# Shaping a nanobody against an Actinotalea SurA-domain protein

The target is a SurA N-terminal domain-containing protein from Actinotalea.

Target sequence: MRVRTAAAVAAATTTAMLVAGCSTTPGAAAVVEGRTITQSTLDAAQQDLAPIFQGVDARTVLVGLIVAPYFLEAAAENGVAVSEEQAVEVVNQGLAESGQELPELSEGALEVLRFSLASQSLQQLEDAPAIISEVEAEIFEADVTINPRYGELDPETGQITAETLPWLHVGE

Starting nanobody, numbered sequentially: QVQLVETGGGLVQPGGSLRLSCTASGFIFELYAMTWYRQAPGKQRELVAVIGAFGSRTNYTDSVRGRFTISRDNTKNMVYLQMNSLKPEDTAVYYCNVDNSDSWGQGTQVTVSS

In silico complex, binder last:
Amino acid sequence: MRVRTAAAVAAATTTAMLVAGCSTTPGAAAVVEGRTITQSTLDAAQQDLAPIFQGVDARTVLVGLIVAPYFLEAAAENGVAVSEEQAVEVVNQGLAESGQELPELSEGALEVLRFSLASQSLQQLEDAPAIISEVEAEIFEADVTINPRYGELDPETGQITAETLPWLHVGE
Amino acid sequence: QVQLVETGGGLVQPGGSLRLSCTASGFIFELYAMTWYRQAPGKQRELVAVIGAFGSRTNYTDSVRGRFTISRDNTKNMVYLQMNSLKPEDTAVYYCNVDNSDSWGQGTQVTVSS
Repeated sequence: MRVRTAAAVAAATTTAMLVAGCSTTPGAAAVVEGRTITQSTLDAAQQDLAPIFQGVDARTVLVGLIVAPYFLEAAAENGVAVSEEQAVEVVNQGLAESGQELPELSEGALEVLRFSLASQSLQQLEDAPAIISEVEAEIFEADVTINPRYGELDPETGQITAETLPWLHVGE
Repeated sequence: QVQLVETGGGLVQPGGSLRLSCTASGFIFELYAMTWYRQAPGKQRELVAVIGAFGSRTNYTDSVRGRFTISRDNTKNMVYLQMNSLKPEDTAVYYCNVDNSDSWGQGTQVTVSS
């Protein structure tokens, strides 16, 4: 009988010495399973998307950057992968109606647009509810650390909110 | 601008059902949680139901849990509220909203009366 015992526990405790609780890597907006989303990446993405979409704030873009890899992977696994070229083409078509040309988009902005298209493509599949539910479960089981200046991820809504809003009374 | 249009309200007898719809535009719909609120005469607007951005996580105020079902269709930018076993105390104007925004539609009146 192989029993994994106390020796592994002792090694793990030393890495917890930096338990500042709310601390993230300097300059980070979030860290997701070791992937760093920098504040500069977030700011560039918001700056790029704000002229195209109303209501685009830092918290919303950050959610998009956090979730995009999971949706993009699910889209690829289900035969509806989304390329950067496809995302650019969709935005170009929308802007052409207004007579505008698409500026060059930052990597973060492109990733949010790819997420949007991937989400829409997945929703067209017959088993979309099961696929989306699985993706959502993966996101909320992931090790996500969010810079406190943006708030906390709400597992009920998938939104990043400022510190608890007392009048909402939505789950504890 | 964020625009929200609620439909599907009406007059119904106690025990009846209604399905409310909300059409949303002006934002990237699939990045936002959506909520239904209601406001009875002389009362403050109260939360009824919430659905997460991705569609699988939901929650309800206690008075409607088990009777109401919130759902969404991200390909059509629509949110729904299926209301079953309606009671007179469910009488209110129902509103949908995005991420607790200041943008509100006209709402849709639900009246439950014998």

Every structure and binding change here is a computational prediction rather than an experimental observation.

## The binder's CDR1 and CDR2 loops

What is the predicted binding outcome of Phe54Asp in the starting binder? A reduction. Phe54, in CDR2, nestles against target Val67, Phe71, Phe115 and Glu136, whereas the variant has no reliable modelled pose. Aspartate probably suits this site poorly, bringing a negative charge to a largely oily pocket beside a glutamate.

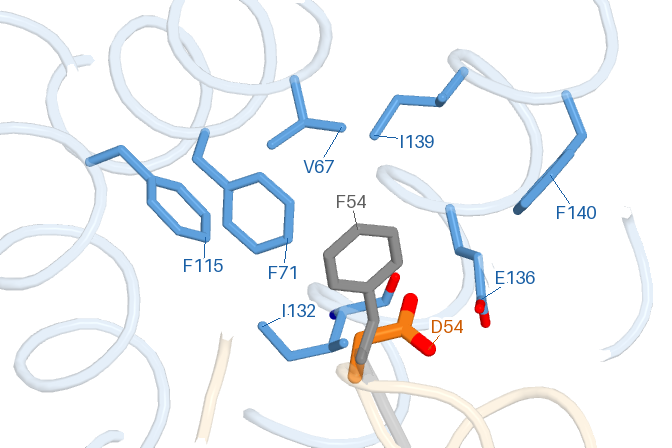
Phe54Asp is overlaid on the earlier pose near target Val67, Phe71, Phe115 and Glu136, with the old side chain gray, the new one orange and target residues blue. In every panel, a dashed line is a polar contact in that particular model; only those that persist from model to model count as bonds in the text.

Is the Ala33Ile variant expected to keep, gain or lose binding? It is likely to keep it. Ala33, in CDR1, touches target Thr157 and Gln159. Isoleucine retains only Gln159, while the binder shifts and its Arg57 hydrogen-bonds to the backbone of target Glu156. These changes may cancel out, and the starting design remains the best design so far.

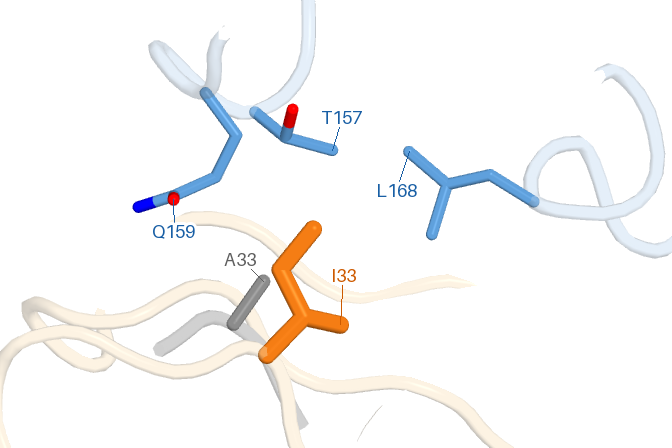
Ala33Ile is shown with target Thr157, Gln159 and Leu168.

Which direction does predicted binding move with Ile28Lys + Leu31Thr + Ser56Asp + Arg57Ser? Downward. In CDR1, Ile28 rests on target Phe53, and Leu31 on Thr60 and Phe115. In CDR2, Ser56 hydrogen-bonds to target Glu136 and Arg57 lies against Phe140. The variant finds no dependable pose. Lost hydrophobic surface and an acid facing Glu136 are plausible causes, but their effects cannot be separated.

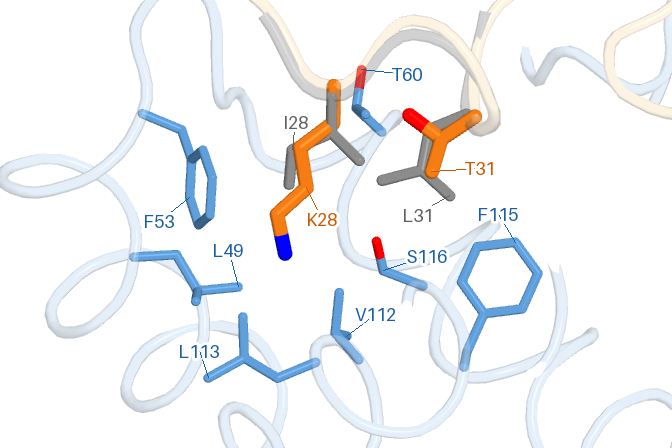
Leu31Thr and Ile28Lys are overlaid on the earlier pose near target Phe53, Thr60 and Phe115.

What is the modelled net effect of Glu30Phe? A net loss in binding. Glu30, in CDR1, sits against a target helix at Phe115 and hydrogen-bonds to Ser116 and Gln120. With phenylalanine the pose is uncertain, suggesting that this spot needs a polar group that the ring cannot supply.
========
Work item – Retype all entries exactly as they appear, dropping the images.

Result for this task –
# Shaping a nanobody against an Actinotalea SurA-domain protein

The target is a SurA N-terminal domain-containing protein from Actinotalea.

Target sequence: MRVRTAAAVAAATTTAMLVAGCSTTPGAAAVVEGRTITQSTLDAAQQDLAPIFQGVDARTVLVGLIVAPYFLEAAAENGVAVSEEQAVEVVNQGLAESGQELPELSEGALEVLRFSLASQSLQQLEDAPAIISEVEAEIFEADVTINPRYGELDPETGQITAETLPWLHVGE

Starting nanobody, numbered sequentially: QVQLVETGGGLVQPGGSLRLSCTASGFIFELYAMTWYRQAPGKQRELVAVIGAFGSRTNYTDSVRGRFTISRDNTKNMVYLQMNSLKPEDTAVYYCNVDNSDSWGQGTQVTVSS

In silico complex, binder last:
Amino acid sequence: MRVRTAAAVAAATTTAMLVAGCSTTPGAAAVVEGRTITQSTLDAAQQDLAPIFQGVDARTVLVGLIVAPYFLEAAAENGVAVSEEQAVEVVNQGLAESGQELPELSEGALEVLRFSLASQSLQQLEDAPAIISEVEAEIFEADVTINPRYGELDPETGQITAETLPWLHVGE
Amino acid sequence: QVQLVETGGGLVQPGGSLRLSCTASGFIFELYAMTWYRQAPGKQRELVAVIGAFGSRTNYTDSVRGRFTISRDNTKNMVYLQMNSLKPEDTAVYYCNVDNSDSWGQGTQVTVSS
Repeated sequence: MRVRTAAAVAAATTTAMLVAGCSTTPGAAAVVEGRTITQSTLDAAQQDLAPIFQGVDARTVLVGLIVAPYFLEAAAENGVAVSEEQAVEVVNQGLAESGQELPELSEGALEVLRFSLASQSLQQLEDAPAIISEVEAEIFEADVTINPRYGELDPETGQITAETLPWLHVGE
Repeated sequence: QVQLVETGGGLVQPGGSLRLSCTASGFIFELYAMTWYRQAPGKQRELVAVIGAFGSRTNYTDSVRGRFTISRDNTKNMVYLQMNSLKPEDTAVYYCNVDNSDSWGQGTQVTVSS
């Protein structure tokens, strides 16, 4: 009988010495399973998307950057992968109606647009509810650390909110 | 601008059902949680139901849990509220909203009366 015992526990405790609780890597907006989303990446993405979409704030873009890899992977696994070229083409078509040309988009902005298209493509599949539910479960089981200046991820809504809003009374 | 249009309200007898719809535009719909609120005469607007951005996580105020079902269709930018076993105390104007925004539609009146 192989029993994994106390020796592994002792090694793990030393890495917890930096338990500042709310601390993230300097300059980070979030860290997701070791992937760093920098504040500069977030700011560039918001700056790029704000002229195209109303209501685009830092918290919303950050959610998009956090979730995009999971949706993009699910889209690829289900035969509806989304390329950067496809995302650019969709935005170009929308802007052409207004007579505008698409500026060059930052990597973060492109990733949010790819997420949007991937989400829409997945929703067209017959088993979309099961696929989306699985993706959502993966996101909320992931090790996500969010810079406190943006708030906390709400597992009920998938939104990043400022510190608890007392009048909402939505789950504890 | 964020625009929200609620439909599907009406007059119904106690025990009846209604399905409310909300059409949303002006934002990237699939990045936002959506909520239904209601406001009875002389009362403050109260939360009824919430659905997460991705569609699988939901929650309800206690008075409607088990009777109401919130759902969404991200390909059509629509949110729904299926209301079953309606009671007179469910009488209110129902509103949908995005991420607790200041943008509100006209709402849709639900009246439950014998």

Every structure and binding change here is a computational prediction rather than an experimental observation.

## The binder's CDR1 and CDR2 loops

What is the predicted binding outcome of Phe54Asp in the starting binder? A reduction. Phe54, in CDR2, nestles against target Val67, Phe71, Phe115 and Glu136, whereas the variant has no reliable modelled pose. Aspartate probably suits this site poorly, bringing a negative charge to a largely oily pocket beside a glutamate.

Phe54Asp is overlaid on the earlier pose near target Val67, Phe71, Phe115 and Glu136, with the old side chain gray, the new one orange and target residues blue. In every panel, a dashed line is a polar contact in that particular model; only those that persist from model to model count as bonds in the text.

Is the Ala33Ile variant expected to keep, gain or lose binding? It is likely to keep it. Ala33, in CDR1, touches target Thr157 and Gln159. Isoleucine retains only Gln159, while the binder shifts and its Arg57 hydrogen-bonds to the backbone of target Glu156. These changes may cancel out, and the starting design remains the best design so far.

Ala33Ile is shown with target Thr157, Gln159 and Leu168.

Which direction does predicted binding move with Ile28Lys + Leu31Thr + Ser56Asp + Arg57Ser? Downward. In CDR1, Ile28 rests on target Phe53, and Leu31 on Thr60 and Phe115. In CDR2, Ser56 hydrogen-bonds to target Glu136 and Arg57 lies against Phe140. The variant finds no dependable pose. Lost hydrophobic surface and an acid facing Glu136 are plausible causes, but their effects cannot be separated.

Leu31Thr and Ile28Lys are overlaid on the earlier pose near target Phe53, Thr60 and Phe115.

What is the modelled net effect of Glu30Phe? A net loss in binding. Glu30, in CDR1, sits against a target helix at Phe115 and hydrogen-bonds to Ser116 and Gln120. With phenylalanine the pose is uncertain, suggesting that this spot needs a polar group that the ring cannot supply.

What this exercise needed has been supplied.